● **Exercise aim**
Examine each line of the data. Copy the line if it includes the word "NKEIMEKMAAAQEALKKGLKELADLQKAKKGQLGSKAVRAELISKLQHILLDFKDAMREIKKMQ".
━━━━━ Data under study
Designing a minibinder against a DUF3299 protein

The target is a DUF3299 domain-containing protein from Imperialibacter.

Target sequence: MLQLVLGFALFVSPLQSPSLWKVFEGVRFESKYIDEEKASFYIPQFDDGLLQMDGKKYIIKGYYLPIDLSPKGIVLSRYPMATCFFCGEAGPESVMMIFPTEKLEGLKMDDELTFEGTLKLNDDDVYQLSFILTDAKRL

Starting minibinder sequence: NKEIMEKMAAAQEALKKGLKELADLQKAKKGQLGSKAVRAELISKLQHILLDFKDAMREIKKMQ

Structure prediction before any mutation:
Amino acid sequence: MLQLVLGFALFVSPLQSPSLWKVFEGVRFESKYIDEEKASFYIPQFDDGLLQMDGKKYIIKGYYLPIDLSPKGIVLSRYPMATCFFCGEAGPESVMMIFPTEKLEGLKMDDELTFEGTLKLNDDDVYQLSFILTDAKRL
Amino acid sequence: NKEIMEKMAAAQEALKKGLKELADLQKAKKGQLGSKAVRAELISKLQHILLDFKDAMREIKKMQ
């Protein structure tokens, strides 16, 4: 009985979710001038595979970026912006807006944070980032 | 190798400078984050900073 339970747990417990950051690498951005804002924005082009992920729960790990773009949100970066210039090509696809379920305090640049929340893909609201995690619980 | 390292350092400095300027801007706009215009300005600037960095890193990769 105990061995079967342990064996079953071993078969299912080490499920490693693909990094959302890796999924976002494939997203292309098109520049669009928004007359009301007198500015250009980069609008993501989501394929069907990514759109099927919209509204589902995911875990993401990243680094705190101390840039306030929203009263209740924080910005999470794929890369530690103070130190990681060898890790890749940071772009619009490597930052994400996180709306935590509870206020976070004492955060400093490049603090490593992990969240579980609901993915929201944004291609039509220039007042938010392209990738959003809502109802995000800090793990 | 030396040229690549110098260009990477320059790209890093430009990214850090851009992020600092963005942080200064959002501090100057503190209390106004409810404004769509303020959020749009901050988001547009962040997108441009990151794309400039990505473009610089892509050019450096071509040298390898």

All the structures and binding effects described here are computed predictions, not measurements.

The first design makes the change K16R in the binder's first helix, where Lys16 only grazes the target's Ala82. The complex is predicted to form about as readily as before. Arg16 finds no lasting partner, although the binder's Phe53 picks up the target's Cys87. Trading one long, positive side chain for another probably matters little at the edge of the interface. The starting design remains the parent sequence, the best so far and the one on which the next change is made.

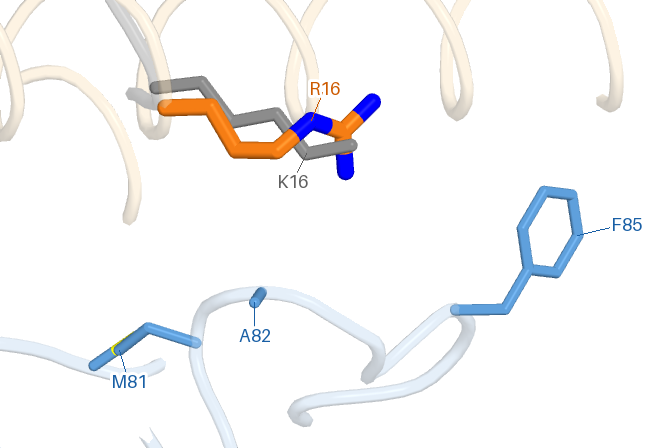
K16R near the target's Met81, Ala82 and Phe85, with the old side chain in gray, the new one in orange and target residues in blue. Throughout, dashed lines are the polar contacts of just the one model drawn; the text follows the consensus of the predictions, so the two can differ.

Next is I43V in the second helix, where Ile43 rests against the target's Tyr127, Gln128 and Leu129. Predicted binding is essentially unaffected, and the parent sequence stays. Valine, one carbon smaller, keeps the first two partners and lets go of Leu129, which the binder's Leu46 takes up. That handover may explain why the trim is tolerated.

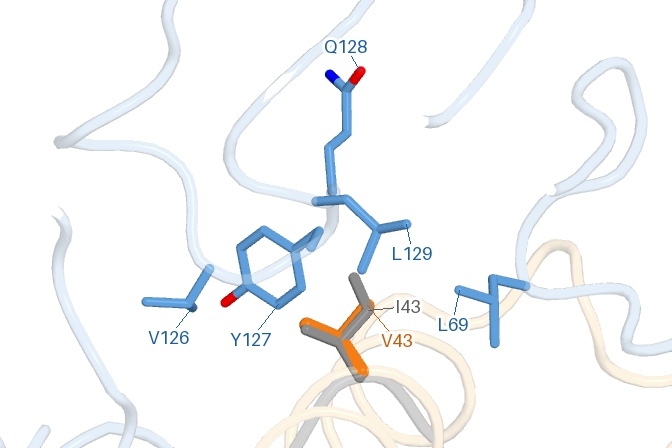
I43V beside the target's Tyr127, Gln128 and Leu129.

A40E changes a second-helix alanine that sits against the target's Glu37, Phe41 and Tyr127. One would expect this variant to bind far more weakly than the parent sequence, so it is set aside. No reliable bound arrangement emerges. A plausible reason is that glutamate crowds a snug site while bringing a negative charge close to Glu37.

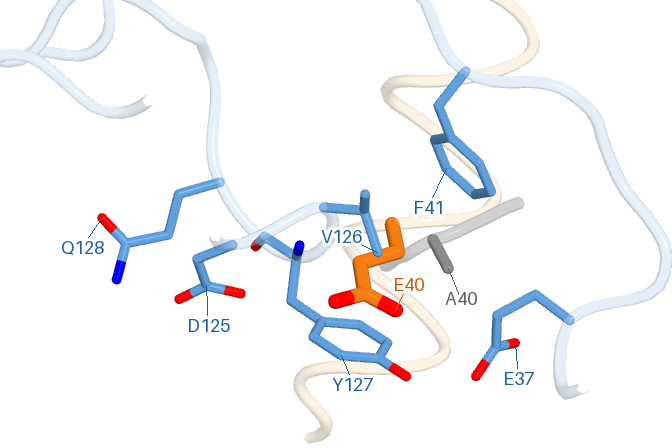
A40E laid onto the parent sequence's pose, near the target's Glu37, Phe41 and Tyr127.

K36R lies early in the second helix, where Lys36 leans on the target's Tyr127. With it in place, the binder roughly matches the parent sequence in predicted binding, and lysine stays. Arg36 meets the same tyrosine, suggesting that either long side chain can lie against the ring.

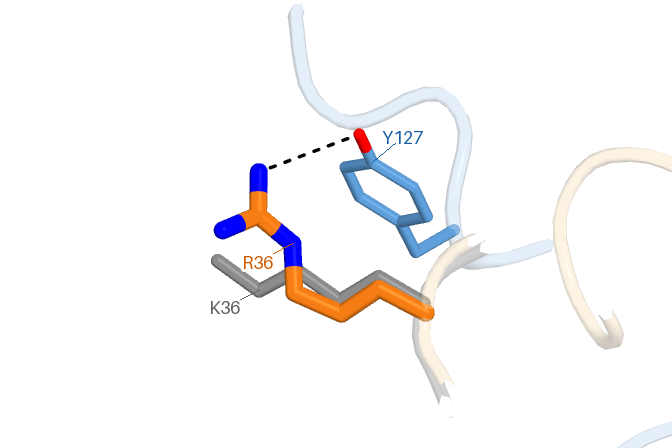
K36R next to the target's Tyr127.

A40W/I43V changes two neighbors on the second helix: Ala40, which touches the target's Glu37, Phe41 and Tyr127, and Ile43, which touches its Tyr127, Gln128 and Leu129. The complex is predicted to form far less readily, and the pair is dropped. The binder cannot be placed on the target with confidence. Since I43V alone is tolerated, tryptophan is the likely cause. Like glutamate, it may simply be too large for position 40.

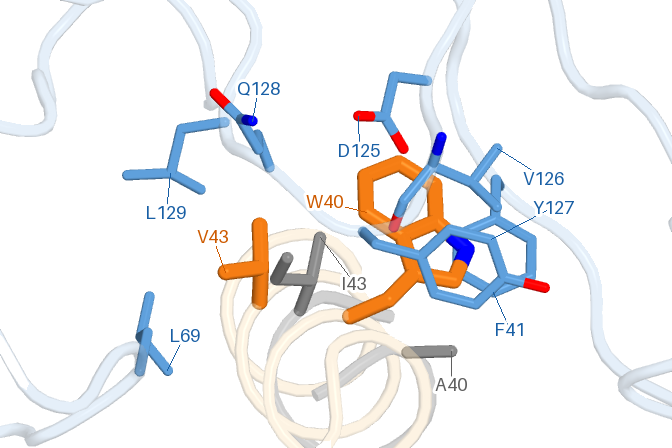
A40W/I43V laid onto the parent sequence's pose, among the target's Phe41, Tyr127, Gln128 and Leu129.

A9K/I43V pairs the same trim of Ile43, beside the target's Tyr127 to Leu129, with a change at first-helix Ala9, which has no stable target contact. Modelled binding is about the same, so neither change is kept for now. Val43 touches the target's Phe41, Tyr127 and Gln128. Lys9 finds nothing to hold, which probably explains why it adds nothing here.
━━━━━━━━━━
━━━━━ Data under study
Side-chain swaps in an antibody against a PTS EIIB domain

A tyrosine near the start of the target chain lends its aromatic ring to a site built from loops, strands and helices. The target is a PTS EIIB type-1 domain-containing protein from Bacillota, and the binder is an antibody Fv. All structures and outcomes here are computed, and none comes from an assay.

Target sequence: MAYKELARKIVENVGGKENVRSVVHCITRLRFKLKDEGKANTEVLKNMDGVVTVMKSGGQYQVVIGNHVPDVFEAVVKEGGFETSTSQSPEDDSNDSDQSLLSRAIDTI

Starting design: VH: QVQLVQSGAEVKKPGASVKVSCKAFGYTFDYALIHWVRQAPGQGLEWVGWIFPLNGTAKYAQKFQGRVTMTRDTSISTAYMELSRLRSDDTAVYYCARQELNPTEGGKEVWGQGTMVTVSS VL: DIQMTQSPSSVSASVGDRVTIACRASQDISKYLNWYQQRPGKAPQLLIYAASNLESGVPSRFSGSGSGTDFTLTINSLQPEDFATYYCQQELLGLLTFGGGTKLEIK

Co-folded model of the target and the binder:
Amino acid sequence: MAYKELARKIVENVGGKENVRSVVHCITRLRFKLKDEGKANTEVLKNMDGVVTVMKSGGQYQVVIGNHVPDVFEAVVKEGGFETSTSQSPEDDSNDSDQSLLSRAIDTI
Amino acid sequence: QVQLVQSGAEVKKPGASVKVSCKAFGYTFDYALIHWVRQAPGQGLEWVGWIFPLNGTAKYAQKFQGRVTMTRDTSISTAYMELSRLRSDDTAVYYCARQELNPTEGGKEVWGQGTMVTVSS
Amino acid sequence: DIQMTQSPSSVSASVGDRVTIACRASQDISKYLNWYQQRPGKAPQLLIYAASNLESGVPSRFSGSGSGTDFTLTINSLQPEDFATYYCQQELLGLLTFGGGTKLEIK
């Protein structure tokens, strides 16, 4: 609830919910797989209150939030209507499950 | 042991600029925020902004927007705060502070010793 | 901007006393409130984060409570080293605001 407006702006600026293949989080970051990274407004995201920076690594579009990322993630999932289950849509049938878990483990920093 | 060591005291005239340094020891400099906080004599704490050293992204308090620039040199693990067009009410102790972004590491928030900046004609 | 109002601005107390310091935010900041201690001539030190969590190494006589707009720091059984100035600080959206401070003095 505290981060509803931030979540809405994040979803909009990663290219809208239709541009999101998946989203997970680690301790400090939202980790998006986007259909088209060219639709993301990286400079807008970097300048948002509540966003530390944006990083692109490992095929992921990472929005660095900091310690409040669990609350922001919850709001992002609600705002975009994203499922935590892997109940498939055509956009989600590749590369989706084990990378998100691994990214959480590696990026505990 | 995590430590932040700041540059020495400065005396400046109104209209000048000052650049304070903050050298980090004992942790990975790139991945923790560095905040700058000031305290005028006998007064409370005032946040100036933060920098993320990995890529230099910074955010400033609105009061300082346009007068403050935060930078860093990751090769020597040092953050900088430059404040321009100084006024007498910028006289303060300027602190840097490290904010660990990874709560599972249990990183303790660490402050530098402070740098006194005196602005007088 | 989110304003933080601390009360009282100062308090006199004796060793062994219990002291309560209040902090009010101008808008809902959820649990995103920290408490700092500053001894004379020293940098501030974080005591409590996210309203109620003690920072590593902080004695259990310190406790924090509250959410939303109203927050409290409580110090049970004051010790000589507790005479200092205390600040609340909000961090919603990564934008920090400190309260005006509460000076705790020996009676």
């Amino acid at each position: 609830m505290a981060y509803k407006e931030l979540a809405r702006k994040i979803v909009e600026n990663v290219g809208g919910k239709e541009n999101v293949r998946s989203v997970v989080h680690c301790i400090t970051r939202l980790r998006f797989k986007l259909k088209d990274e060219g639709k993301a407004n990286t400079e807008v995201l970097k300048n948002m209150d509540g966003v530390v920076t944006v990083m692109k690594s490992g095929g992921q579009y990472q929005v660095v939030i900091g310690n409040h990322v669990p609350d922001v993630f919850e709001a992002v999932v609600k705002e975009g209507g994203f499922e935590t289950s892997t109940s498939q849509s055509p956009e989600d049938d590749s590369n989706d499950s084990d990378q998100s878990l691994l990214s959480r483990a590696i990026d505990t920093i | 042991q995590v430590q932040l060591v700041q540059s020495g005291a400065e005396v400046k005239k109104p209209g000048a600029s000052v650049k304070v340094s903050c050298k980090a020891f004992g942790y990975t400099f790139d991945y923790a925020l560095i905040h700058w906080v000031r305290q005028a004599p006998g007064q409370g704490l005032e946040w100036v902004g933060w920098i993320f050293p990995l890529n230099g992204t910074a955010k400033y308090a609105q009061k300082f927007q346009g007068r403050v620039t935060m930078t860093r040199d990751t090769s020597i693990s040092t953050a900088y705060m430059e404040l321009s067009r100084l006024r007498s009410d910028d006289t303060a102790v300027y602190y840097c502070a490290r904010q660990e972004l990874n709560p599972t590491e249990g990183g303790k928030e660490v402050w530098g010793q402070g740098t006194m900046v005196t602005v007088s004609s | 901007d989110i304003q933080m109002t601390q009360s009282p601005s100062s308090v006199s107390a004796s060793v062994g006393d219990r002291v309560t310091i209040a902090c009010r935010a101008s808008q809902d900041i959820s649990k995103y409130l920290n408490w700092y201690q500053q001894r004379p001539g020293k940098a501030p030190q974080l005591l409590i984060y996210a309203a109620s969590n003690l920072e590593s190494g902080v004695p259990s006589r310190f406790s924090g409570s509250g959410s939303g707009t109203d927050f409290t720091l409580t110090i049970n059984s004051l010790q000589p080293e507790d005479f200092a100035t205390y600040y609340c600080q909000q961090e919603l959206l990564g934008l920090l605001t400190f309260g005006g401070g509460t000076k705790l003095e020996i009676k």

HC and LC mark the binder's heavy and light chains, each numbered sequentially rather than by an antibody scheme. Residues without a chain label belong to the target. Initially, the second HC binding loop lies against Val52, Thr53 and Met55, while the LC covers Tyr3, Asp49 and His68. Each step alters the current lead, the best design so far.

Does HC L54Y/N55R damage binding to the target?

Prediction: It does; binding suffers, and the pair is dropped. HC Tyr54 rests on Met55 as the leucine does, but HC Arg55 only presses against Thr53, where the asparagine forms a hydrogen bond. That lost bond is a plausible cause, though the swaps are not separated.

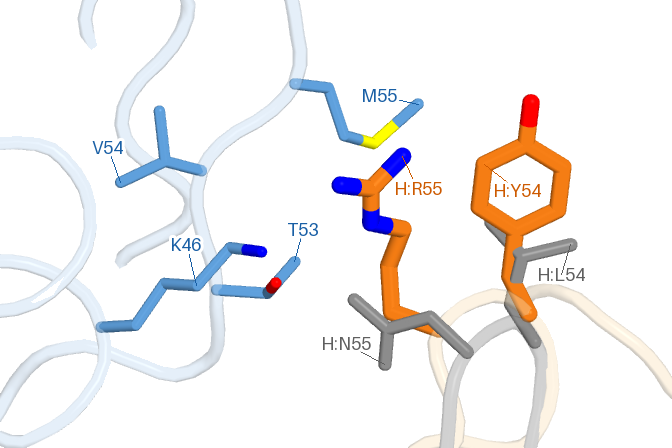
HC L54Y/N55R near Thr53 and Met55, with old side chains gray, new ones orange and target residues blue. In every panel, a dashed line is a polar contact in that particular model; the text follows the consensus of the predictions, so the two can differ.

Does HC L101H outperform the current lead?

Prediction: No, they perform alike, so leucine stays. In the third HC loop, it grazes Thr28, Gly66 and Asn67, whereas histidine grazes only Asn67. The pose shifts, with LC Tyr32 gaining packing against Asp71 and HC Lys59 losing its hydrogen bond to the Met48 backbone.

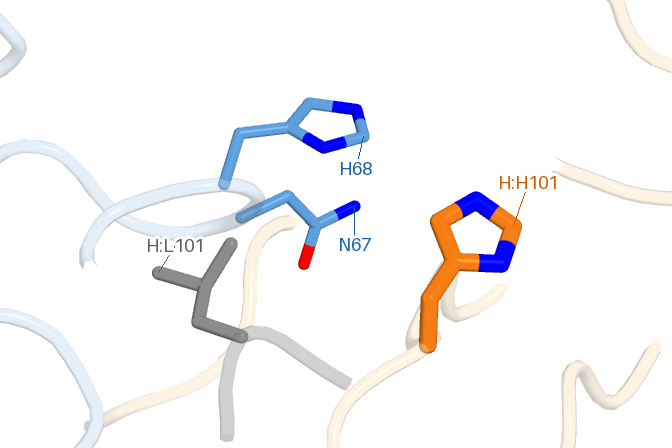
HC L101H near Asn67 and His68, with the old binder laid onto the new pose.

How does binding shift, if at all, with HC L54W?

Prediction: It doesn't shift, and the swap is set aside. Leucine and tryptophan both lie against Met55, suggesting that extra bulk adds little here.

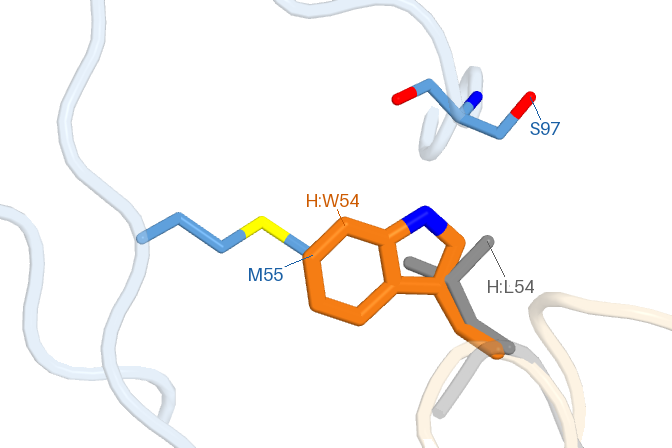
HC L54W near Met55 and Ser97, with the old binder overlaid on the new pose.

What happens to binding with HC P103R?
━━━━━━━━━━
● **Output of the task**
Starting minibinder sequence: NKEIMEKMAAAQEALKKGLKELADLQKAKKGQLGSKAVRAELISKLQHILLDFKDAMREIKKMQ
Amino acid sequence: NKEIMEKMAAAQEALKKGLKELADLQKAKKGQLGSKAVRAELISKLQHILLDFKDAMREIKKMQ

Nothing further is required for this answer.